▶ Task brief:
Please repeat only the lines below starting at the line that holds "Threonine removed the" and ending at the line that holds "E97Y, in CDR3, underperformed", exactly, with both of those lines included and every picture omitted.

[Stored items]
_ _ _
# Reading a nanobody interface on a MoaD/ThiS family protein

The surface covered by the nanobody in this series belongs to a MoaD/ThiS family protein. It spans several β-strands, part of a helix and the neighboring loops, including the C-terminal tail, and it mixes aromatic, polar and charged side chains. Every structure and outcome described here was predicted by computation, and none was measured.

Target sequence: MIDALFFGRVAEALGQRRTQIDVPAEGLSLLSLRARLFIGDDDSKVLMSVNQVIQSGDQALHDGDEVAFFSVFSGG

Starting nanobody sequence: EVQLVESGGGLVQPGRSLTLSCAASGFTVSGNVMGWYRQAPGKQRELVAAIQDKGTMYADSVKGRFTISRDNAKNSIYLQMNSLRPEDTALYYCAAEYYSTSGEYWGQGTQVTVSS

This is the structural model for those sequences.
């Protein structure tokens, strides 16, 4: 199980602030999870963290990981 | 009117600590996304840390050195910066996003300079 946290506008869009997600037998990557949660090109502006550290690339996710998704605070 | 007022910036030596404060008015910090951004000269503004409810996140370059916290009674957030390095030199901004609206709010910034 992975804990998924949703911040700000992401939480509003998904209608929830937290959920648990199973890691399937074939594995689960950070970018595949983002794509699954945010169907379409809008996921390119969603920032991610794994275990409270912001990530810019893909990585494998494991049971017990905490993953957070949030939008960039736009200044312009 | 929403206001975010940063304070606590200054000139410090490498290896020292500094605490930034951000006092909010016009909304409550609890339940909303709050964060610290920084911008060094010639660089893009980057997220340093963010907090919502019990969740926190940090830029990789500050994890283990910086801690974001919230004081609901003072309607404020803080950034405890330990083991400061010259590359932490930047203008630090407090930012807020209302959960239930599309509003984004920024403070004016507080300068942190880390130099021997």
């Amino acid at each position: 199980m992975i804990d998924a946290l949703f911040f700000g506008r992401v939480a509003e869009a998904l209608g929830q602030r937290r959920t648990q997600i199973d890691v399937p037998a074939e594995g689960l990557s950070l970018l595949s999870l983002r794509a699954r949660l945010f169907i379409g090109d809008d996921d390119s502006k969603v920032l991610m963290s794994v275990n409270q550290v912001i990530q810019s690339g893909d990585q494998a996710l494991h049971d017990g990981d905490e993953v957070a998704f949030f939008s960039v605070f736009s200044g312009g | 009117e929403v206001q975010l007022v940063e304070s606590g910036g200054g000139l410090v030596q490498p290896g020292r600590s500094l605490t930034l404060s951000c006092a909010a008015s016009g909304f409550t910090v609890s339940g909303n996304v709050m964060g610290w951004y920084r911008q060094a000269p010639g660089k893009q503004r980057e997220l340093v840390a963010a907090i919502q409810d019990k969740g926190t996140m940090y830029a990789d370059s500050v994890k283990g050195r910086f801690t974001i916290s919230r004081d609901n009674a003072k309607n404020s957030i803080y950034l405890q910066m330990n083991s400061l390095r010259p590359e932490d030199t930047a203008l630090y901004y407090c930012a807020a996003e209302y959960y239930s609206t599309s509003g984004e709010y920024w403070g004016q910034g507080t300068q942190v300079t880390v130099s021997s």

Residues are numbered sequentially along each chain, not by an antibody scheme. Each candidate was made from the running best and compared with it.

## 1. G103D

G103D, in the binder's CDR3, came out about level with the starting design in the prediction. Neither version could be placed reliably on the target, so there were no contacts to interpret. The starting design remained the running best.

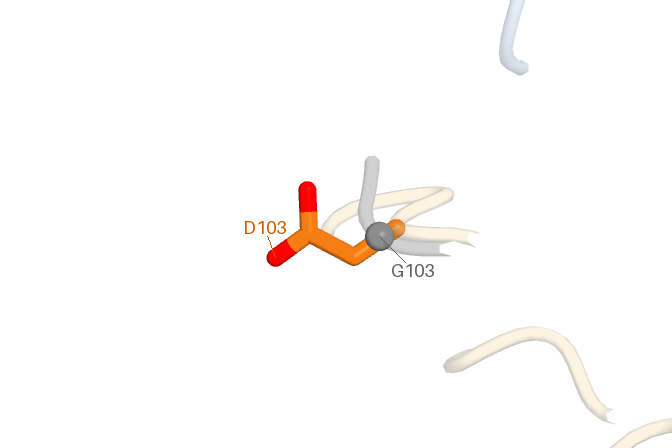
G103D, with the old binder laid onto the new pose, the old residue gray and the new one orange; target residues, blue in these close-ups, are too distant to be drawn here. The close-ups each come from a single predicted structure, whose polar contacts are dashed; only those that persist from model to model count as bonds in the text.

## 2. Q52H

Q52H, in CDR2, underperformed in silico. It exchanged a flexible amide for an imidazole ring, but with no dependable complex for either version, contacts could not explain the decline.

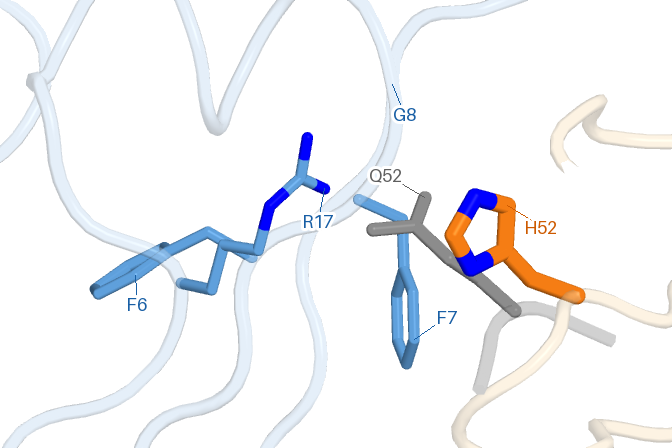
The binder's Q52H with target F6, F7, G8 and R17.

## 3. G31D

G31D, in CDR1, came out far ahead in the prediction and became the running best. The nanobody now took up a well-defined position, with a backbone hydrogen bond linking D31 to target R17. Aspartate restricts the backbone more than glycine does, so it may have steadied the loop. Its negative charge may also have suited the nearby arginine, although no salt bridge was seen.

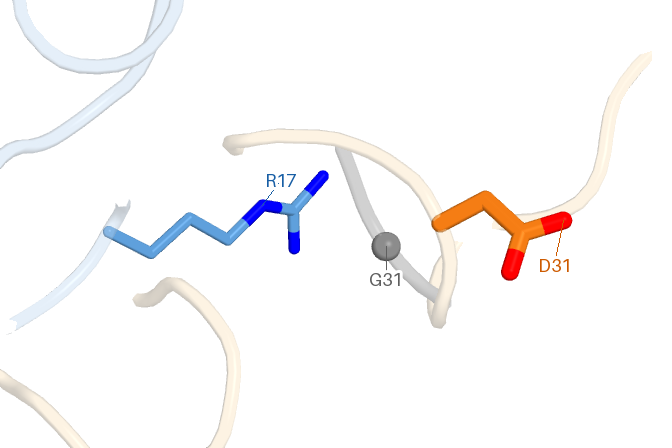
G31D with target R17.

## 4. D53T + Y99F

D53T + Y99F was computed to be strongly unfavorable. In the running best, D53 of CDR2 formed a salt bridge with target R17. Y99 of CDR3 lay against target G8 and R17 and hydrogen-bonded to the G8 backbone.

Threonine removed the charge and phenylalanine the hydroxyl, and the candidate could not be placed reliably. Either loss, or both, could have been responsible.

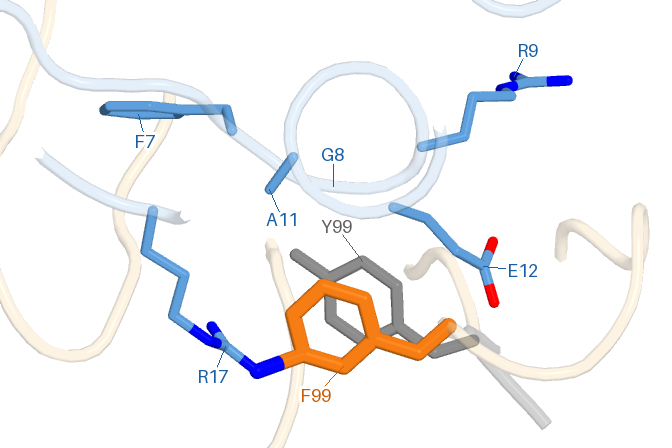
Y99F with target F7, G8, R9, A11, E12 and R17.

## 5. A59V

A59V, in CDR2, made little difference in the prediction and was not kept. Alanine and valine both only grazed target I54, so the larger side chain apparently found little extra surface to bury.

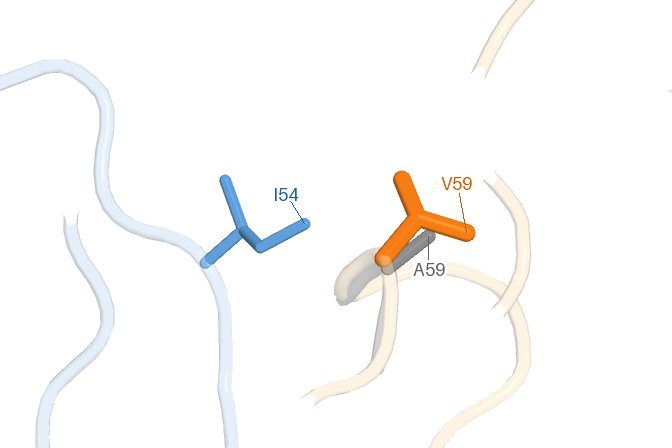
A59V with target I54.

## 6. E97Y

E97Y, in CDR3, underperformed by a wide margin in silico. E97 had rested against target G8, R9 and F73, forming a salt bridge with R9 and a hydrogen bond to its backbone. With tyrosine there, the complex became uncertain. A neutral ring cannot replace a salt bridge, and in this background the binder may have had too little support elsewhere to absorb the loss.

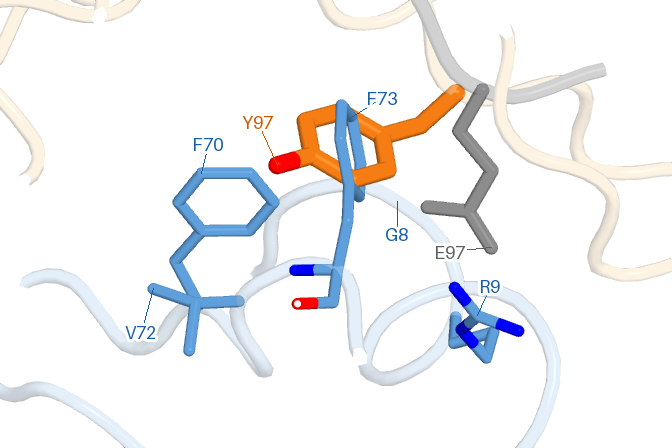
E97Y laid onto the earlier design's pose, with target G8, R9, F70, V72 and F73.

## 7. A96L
_ _ _
▶ Completed exercise:
Threonine removed the charge and phenylalanine the hydroxyl, and the candidate could not be placed reliably. Either loss, or both, could have been responsible.

Y99F with target F7, G8, R9, A11, E12 and R17.

## 5. A59V

A59V, in CDR2, made little difference in the prediction and was not kept. Alanine and valine both only grazed target I54, so the larger side chain apparently found little extra surface to bury.

A59V with target I54.

## 6. E97Y

E97Y, in CDR3, underperformed by a wide margin in silico. E97 had rested against target G8, R9 and F73, forming a salt bridge with R9 and a hydrogen bond to its backbone. With tyrosine there, the complex became uncertain. A neutral ring cannot replace a salt bridge, and in this background the binder may have had too little support elsewhere to absorb the loss.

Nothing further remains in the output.